If your bike is equipped with a dropper post, it’s important to ensure that it functions properly for a smooth and efficient ride.
Here’s how you can check and service your dropper post if needed:
- Dropper post operation: Activate the dropper post by pressing the control lever or remote. Observe if the post drops smoothly and returns to the fully extended position without any delay or resistance. If the post is slow or proves difficult to return, sags when pressure is applied, or fails to drop at all, it may require servicing.
- Cleaning and lubrication: Start by cleaning the dropper post thoroughly, removing any dirt or debris that may affect its operation. Wipe it down with a clean cloth and use a mild detergent if necessary. Once clean, apply a suitable lubricant to the post to ensure smooth movement. Follow the manufacturer’s recommendations for the type of lubricant to use.
- Post servicing: If your dropper post is not functioning properly despite cleaning and lubrication, it may require professional servicing. Dropper posts contain internal mechanisms and hydraulic components that can be complex to repair or adjust. Take your bike to a qualified bike shop or mechanic to diagnose and address any issues with the post, such as air or oil leaks, worn-out seals, or internal damage.
The proper functioning of the dropper post is crucial for optimizing your riding experience, especially when transitioning between different riding positions.
For riders using e-bikes or bikes with electronic components, it’s essential to maintain and charge the batteries properly. Here are some important steps to follow:
- Battery charging: Before heading out for a ride, ensure that all the batteries associated with your bike’s electronic components are fully charged. This includes the e-bike battery, power meter, cycling computer, and lights. Refer to the manufacturer’s instructions for the specific charging requirements of each device.
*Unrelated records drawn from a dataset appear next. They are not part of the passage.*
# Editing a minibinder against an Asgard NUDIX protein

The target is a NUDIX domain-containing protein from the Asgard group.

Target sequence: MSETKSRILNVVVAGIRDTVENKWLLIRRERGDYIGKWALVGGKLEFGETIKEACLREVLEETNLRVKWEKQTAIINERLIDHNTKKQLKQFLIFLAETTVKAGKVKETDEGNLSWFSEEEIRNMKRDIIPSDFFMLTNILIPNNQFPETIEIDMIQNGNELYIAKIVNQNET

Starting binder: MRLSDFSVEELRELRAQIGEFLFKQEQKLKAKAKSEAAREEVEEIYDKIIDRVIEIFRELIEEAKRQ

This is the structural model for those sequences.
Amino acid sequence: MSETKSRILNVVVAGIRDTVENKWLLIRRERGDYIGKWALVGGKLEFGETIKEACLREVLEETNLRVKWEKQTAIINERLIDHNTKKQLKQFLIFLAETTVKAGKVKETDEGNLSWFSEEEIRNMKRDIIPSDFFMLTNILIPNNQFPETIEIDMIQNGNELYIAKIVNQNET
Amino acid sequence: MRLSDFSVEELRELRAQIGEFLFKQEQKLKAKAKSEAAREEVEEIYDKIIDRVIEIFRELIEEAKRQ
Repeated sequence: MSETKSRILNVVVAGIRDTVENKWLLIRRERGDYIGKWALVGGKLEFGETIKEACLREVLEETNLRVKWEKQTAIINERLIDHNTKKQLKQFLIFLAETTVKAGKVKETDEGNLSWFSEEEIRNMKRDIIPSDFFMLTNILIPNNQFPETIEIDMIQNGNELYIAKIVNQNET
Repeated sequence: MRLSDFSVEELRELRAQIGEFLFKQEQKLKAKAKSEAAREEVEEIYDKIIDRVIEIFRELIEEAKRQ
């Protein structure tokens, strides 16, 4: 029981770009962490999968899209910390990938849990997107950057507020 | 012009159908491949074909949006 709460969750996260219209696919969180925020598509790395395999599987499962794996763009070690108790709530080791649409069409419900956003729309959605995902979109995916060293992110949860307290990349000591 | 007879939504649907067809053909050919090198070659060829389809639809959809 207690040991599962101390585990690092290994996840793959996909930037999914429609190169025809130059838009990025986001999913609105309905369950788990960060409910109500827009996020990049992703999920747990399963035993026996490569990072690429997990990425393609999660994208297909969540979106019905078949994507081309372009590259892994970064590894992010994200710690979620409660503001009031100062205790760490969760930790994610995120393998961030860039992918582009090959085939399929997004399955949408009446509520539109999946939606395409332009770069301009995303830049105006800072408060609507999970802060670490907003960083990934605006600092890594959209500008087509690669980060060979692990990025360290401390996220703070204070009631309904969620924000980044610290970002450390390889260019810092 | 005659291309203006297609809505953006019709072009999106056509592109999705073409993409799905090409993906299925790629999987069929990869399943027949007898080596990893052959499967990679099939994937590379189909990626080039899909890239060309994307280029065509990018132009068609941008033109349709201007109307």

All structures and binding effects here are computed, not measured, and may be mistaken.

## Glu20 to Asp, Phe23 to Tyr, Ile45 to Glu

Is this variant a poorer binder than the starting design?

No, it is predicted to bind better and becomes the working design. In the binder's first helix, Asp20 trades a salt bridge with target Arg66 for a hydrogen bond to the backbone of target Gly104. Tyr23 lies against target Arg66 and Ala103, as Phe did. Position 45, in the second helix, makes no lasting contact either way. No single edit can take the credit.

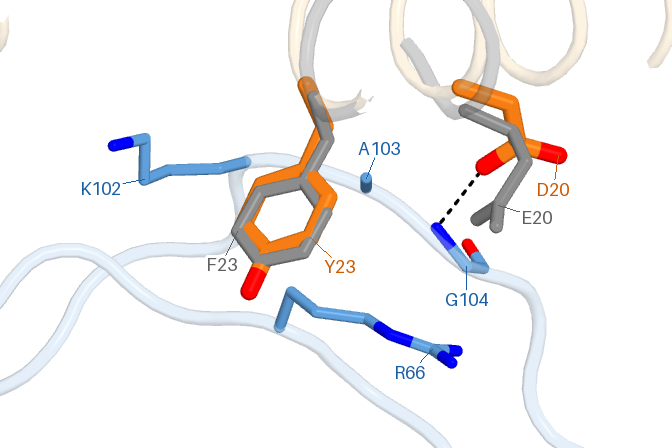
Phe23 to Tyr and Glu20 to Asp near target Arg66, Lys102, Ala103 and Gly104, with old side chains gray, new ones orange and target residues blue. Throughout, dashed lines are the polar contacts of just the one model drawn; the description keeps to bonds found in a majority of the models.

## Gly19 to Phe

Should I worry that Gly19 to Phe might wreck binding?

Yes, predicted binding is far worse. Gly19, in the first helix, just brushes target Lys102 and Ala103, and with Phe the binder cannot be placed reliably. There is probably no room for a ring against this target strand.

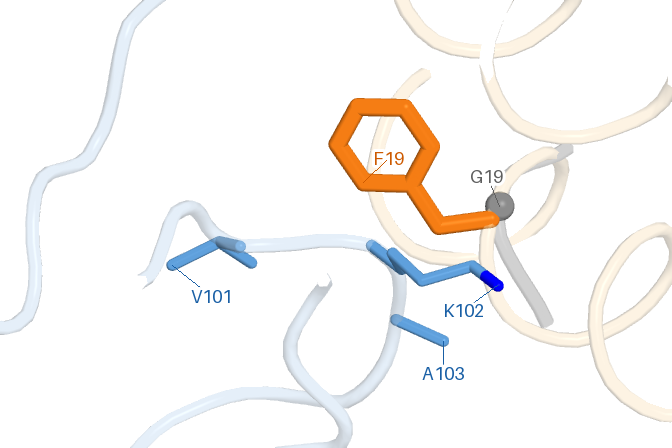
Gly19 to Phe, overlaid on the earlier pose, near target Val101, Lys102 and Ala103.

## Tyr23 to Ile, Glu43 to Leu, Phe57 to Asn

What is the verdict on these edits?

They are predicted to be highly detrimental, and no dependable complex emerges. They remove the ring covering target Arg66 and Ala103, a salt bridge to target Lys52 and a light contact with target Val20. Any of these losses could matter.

- Battery inspections: Regularly inspect the battery and its contacts for any signs of damage or corrosion. Check for cracks, dents, or other visible damage on the battery casing. If you notice any issues, it’s crucial to address them promptly. Never use damaged batteries. Consult a repair shop.
- Charging safety: While charging the batteries, monitor them closely. If you notice excessive heat or if the battery becomes hot to the touch, immediately disconnect it from the charger and move it outdoors to a safe area. Overheating batteries can be a safety hazard, so taking precautions and preventing potential accidents is important.
- Battery maintenance: Follow the manufacturer’s guidelines for battery maintenance, such as recommended storage temperatures, cleaning procedures, and lifespan expectations. Properly maintaining the batteries can help prolong their overall performance and lifespan.
Regularly charging and inspecting the batteries on your e-bike or bikes with electronic components ensures their optimal functionality and reduces the risk of encountering issues during your rides.
Tips for School: If you carry books, a water bottle, or other items in a basket, leave room in your backpack once you lock up the bike at the bike rack.
We just shared some great bicycle safety tips. But never assume others will follow the same bicycle safety rules. With National Bike Month, greenhouse gas concerns, and physical fitness priorities, increasingly bicycling is becoming more than just for exercise. With summer coming, beware of the road conditions and potholes caused by storms, hydrate, eat right and plan your route. Wear helmets that fit and avoid turning in front of oncoming car traffic.
Please make sure you and your kids feel comfortable while bicycling and your equipment is the right size. Properly inspect your bike and avoid dangerous intersections along your commute. Watch for potholes and road debris. Focus. Always look left, right left at your surroundings as you’re crossing streets and sidewalks. These are some of the safer choices for the cyclist who wishes to avoid crashes and return home safely in a pleasant manner.